* _Problem to work on_: Repeat the listing exactly. The images do not belong in the copy.

========

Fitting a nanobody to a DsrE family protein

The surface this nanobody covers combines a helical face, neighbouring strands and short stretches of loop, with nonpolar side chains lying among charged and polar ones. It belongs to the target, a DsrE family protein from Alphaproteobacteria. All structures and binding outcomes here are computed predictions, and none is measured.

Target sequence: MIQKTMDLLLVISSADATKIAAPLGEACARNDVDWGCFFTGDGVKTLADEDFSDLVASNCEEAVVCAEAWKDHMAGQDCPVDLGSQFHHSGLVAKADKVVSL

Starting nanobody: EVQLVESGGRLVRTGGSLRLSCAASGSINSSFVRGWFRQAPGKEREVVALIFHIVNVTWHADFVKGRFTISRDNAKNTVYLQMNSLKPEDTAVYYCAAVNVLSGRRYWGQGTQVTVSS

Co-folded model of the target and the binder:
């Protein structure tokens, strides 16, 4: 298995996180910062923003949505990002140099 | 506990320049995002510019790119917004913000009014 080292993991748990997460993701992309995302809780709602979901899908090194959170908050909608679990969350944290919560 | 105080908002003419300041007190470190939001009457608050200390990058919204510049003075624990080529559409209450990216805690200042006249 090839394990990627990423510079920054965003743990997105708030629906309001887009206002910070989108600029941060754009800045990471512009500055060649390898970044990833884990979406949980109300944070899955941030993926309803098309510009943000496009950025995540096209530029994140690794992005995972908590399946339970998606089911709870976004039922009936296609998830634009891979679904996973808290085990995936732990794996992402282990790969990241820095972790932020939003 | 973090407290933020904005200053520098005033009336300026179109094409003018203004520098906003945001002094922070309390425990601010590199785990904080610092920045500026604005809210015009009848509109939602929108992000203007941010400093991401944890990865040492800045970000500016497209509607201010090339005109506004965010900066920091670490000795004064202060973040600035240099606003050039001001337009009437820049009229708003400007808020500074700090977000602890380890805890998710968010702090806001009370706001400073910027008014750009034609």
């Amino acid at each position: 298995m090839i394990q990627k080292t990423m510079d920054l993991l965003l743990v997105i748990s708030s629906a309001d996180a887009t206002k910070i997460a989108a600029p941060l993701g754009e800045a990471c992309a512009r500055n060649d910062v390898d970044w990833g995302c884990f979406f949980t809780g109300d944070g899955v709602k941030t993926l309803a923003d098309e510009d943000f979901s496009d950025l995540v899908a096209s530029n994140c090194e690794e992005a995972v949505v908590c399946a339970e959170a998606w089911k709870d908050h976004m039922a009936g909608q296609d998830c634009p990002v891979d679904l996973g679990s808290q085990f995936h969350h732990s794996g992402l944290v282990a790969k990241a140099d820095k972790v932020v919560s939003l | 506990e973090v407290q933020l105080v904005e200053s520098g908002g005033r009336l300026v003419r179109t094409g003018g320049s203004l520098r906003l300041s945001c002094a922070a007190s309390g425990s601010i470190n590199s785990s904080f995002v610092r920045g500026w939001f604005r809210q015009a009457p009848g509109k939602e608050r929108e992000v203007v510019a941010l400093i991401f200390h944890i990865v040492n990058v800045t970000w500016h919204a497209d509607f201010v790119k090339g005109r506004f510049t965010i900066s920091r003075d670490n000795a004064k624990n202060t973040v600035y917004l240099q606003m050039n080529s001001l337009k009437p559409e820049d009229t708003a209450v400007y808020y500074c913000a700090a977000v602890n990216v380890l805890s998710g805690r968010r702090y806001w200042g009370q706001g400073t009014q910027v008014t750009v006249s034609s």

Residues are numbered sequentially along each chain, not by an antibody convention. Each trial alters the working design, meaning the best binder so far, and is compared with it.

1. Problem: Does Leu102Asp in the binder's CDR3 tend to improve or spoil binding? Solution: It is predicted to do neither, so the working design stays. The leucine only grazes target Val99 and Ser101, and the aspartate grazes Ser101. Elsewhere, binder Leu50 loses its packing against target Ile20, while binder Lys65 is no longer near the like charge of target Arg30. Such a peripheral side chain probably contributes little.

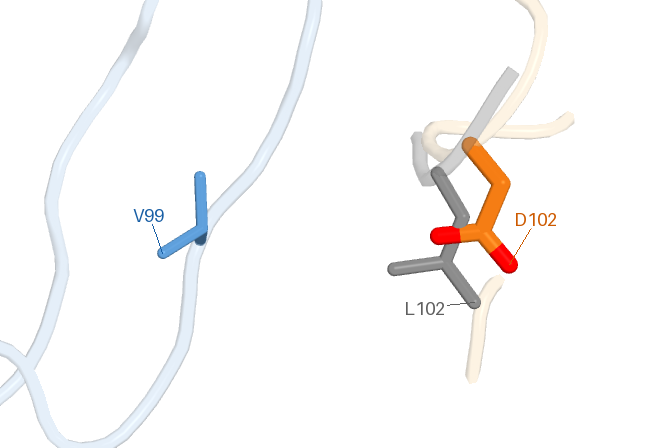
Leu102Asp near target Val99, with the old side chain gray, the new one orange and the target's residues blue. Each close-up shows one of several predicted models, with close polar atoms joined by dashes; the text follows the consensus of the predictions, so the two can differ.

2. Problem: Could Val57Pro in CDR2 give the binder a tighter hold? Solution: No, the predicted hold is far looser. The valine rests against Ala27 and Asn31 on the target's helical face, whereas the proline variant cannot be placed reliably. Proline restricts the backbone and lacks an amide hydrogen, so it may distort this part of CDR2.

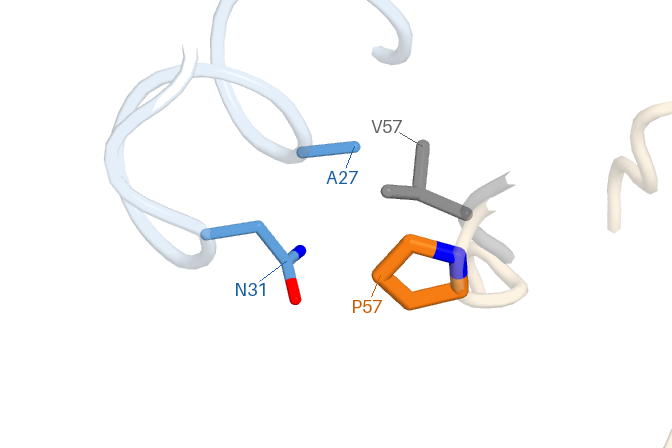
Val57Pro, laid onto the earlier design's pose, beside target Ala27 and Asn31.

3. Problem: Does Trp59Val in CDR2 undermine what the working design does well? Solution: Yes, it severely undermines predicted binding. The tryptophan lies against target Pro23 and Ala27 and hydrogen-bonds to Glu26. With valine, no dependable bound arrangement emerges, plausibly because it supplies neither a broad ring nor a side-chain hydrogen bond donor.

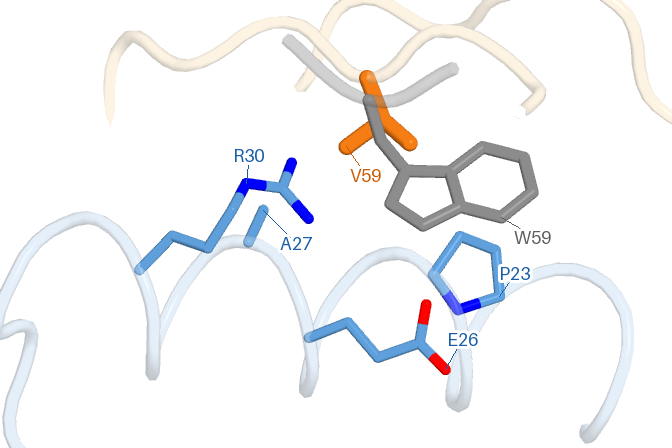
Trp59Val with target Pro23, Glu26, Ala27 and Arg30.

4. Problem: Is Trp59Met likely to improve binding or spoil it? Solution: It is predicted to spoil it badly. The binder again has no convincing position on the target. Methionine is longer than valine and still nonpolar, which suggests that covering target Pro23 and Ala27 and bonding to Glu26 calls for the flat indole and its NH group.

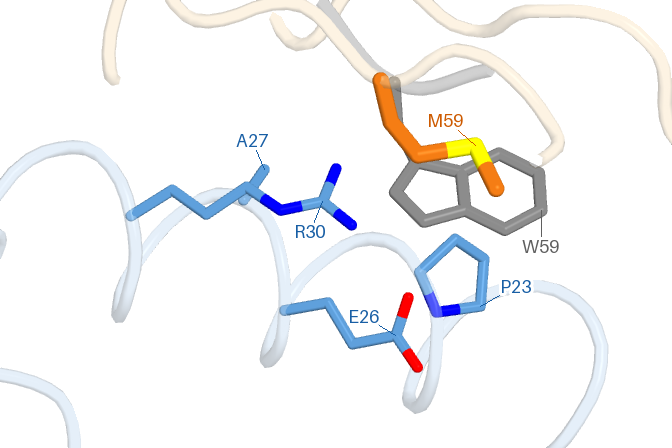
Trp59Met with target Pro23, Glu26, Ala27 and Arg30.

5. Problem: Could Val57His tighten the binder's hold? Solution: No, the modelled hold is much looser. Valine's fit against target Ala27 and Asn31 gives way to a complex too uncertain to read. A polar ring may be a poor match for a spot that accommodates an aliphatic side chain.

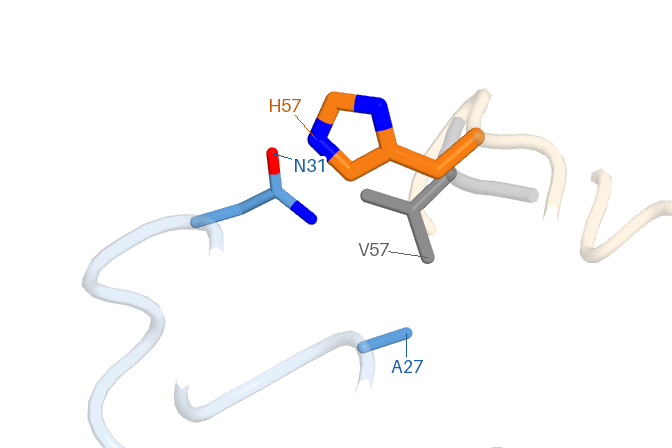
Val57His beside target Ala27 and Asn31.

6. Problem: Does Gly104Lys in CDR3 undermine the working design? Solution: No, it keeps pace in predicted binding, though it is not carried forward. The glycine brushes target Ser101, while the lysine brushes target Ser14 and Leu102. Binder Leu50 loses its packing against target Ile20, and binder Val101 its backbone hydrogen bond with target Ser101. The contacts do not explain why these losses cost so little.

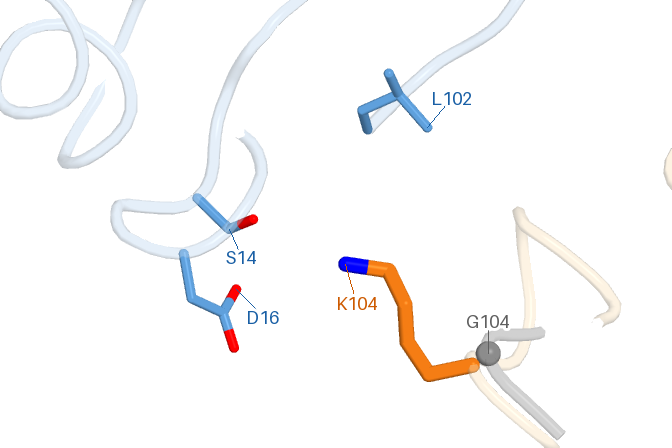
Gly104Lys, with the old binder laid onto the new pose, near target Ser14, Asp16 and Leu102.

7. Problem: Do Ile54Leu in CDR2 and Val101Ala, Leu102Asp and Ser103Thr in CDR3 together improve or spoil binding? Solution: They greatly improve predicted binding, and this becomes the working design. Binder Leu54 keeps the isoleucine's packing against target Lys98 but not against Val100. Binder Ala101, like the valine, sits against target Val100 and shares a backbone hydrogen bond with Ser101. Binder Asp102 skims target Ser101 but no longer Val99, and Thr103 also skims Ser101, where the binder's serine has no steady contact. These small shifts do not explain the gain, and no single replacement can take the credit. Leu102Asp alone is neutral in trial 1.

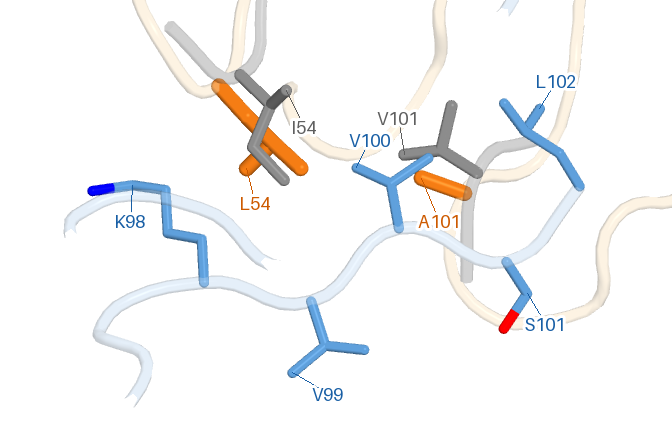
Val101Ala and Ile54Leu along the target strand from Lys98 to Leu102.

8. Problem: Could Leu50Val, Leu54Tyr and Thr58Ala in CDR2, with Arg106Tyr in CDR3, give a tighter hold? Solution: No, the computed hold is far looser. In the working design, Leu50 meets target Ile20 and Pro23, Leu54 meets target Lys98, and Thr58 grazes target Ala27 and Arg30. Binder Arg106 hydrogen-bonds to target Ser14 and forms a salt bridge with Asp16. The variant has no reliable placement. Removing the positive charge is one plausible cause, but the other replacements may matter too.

========

* _Result of the exercise_:
Fitting a nanobody to a DsrE family protein

The surface this nanobody covers combines a helical face, neighbouring strands and short stretches of loop, with nonpolar side chains lying among charged and polar ones. It belongs to the target, a DsrE family protein from Alphaproteobacteria. All structures and binding outcomes here are computed predictions, and none is measured.

Target sequence: MIQKTMDLLLVISSADATKIAAPLGEACARNDVDWGCFFTGDGVKTLADEDFSDLVASNCEEAVVCAEAWKDHMAGQDCPVDLGSQFHHSGLVAKADKVVSL

Starting nanobody: EVQLVESGGRLVRTGGSLRLSCAASGSINSSFVRGWFRQAPGKEREVVALIFHIVNVTWHADFVKGRFTISRDNAKNTVYLQMNSLKPEDTAVYYCAAVNVLSGRRYWGQGTQVTVSS

Co-folded model of the target and the binder:
């Protein structure tokens, strides 16, 4: 298995996180910062923003949505990002140099 | 506990320049995002510019790119917004913000009014 080292993991748990997460993701992309995302809780709602979901899908090194959170908050909608679990969350944290919560 | 105080908002003419300041007190470190939001009457608050200390990058919204510049003075624990080529559409209450990216805690200042006249 090839394990990627990423510079920054965003743990997105708030629906309001887009206002910070989108600029941060754009800045990471512009500055060649390898970044990833884990979406949980109300944070899955941030993926309803098309510009943000496009950025995540096209530029994140690794992005995972908590399946339970998606089911709870976004039922009936296609998830634009891979679904996973808290085990995936732990794996992402282990790969990241820095972790932020939003 | 973090407290933020904005200053520098005033009336300026179109094409003018203004520098906003945001002094922070309390425990601010590199785990904080610092920045500026604005809210015009009848509109939602929108992000203007941010400093991401944890990865040492800045970000500016497209509607201010090339005109506004965010900066920091670490000795004064202060973040600035240099606003050039001001337009009437820049009229708003400007808020500074700090977000602890380890805890998710968010702090806001009370706001400073910027008014750009034609």
């Amino acid at each position: 298995m090839i394990q990627k080292t990423m510079d920054l993991l965003l743990v997105i748990s708030s629906a309001d996180a887009t206002k910070i997460a989108a600029p941060l993701g754009e800045a990471c992309a512009r500055n060649d910062v390898d970044w990833g995302c884990f979406f949980t809780g109300d944070g899955v709602k941030t993926l309803a923003d098309e510009d943000f979901s496009d950025l995540v899908a096209s530029n994140c090194e690794e992005a995972v949505v908590c399946a339970e959170a998606w089911k709870d908050h976004m039922a009936g909608q296609d998830c634009p990002v891979d679904l996973g679990s808290q085990f995936h969350h732990s794996g992402l944290v282990a790969k990241a140099d820095k972790v932020v919560s939003l | 506990e973090v407290q933020l105080v904005e200053s520098g908002g005033r009336l300026v003419r179109t094409g003018g320049s203004l520098r906003l300041s945001c002094a922070a007190s309390g425990s601010i470190n590199s785990s904080f995002v610092r920045g500026w939001f604005r809210q015009a009457p009848g509109k939602e608050r929108e992000v203007v510019a941010l400093i991401f200390h944890i990865v040492n990058v800045t970000w500016h919204a497209d509607f201010v790119k090339g005109r506004f510049t965010i900066s920091r003075d670490n000795a004064k624990n202060t973040v600035y917004l240099q606003m050039n080529s001001l337009k009437p559409e820049d009229t708003a209450v400007y808020y500074c913000a700090a977000v602890n990216v380890l805890s998710g805690r968010r702090y806001w200042g009370q706001g400073t009014q910027v008014t750009v006249s034609s």

Residues are numbered sequentially along each chain, not by an antibody convention. Each trial alters the working design, meaning the best binder so far, and is compared with it.

1. Problem: Does Leu102Asp in the binder's CDR3 tend to improve or spoil binding? Solution: It is predicted to do neither, so the working design stays. The leucine only grazes target Val99 and Ser101, and the aspartate grazes Ser101. Elsewhere, binder Leu50 loses its packing against target Ile20, while binder Lys65 is no longer near the like charge of target Arg30. Such a peripheral side chain probably contributes little.

Leu102Asp near target Val99, with the old side chain gray, the new one orange and the target's residues blue. Each close-up shows one of several predicted models, with close polar atoms joined by dashes; the text follows the consensus of the predictions, so the two can differ.

2. Problem: Could Val57Pro in CDR2 give the binder a tighter hold? Solution: No, the predicted hold is far looser. The valine rests against Ala27 and Asn31 on the target's helical face, whereas the proline variant cannot be placed reliably. Proline restricts the backbone and lacks an amide hydrogen, so it may distort this part of CDR2.

Val57Pro, laid onto the earlier design's pose, beside target Ala27 and Asn31.

3. Problem: Does Trp59Val in CDR2 undermine what the working design does well? Solution: Yes, it severely undermines predicted binding. The tryptophan lies against target Pro23 and Ala27 and hydrogen-bonds to Glu26. With valine, no dependable bound arrangement emerges, plausibly because it supplies neither a broad ring nor a side-chain hydrogen bond donor.

Trp59Val with target Pro23, Glu26, Ala27 and Arg30.

4. Problem: Is Trp59Met likely to improve binding or spoil it? Solution: It is predicted to spoil it badly. The binder again has no convincing position on the target. Methionine is longer than valine and still nonpolar, which suggests that covering target Pro23 and Ala27 and bonding to Glu26 calls for the flat indole and its NH group.

Trp59Met with target Pro23, Glu26, Ala27 and Arg30.

5. Problem: Could Val57His tighten the binder's hold? Solution: No, the modelled hold is much looser. Valine's fit against target Ala27 and Asn31 gives way to a complex too uncertain to read. A polar ring may be a poor match for a spot that accommodates an aliphatic side chain.

Val57His beside target Ala27 and Asn31.

6. Problem: Does Gly104Lys in CDR3 undermine the working design? Solution: No, it keeps pace in predicted binding, though it is not carried forward. The glycine brushes target Ser101, while the lysine brushes target Ser14 and Leu102. Binder Leu50 loses its packing against target Ile20, and binder Val101 its backbone hydrogen bond with target Ser101. The contacts do not explain why these losses cost so little.

Gly104Lys, with the old binder laid onto the new pose, near target Ser14, Asp16 and Leu102.

7. Problem: Do Ile54Leu in CDR2 and Val101Ala, Leu102Asp and Ser103Thr in CDR3 together improve or spoil binding? Solution: They greatly improve predicted binding, and this becomes the working design. Binder Leu54 keeps the isoleucine's packing against target Lys98 but not against Val100. Binder Ala101, like the valine, sits against target Val100 and shares a backbone hydrogen bond with Ser101. Binder Asp102 skims target Ser101 but no longer Val99, and Thr103 also skims Ser101, where the binder's serine has no steady contact. These small shifts do not explain the gain, and no single replacement can take the credit. Leu102Asp alone is neutral in trial 1.

Val101Ala and Ile54Leu along the target strand from Lys98 to Leu102.

8. Problem: Could Leu50Val, Leu54Tyr and Thr58Ala in CDR2, with Arg106Tyr in CDR3, give a tighter hold? Solution: No, the computed hold is far looser. In the working design, Leu50 meets target Ile20 and Pro23, Leu54 meets target Lys98, and Thr58 grazes target Ala27 and Arg30. Binder Arg106 hydrogen-bonds to target Ser14 and forms a salt bridge with Asp16. The variant has no reliable placement. Removing the positive charge is one plausible cause, but the other replacements may matter too.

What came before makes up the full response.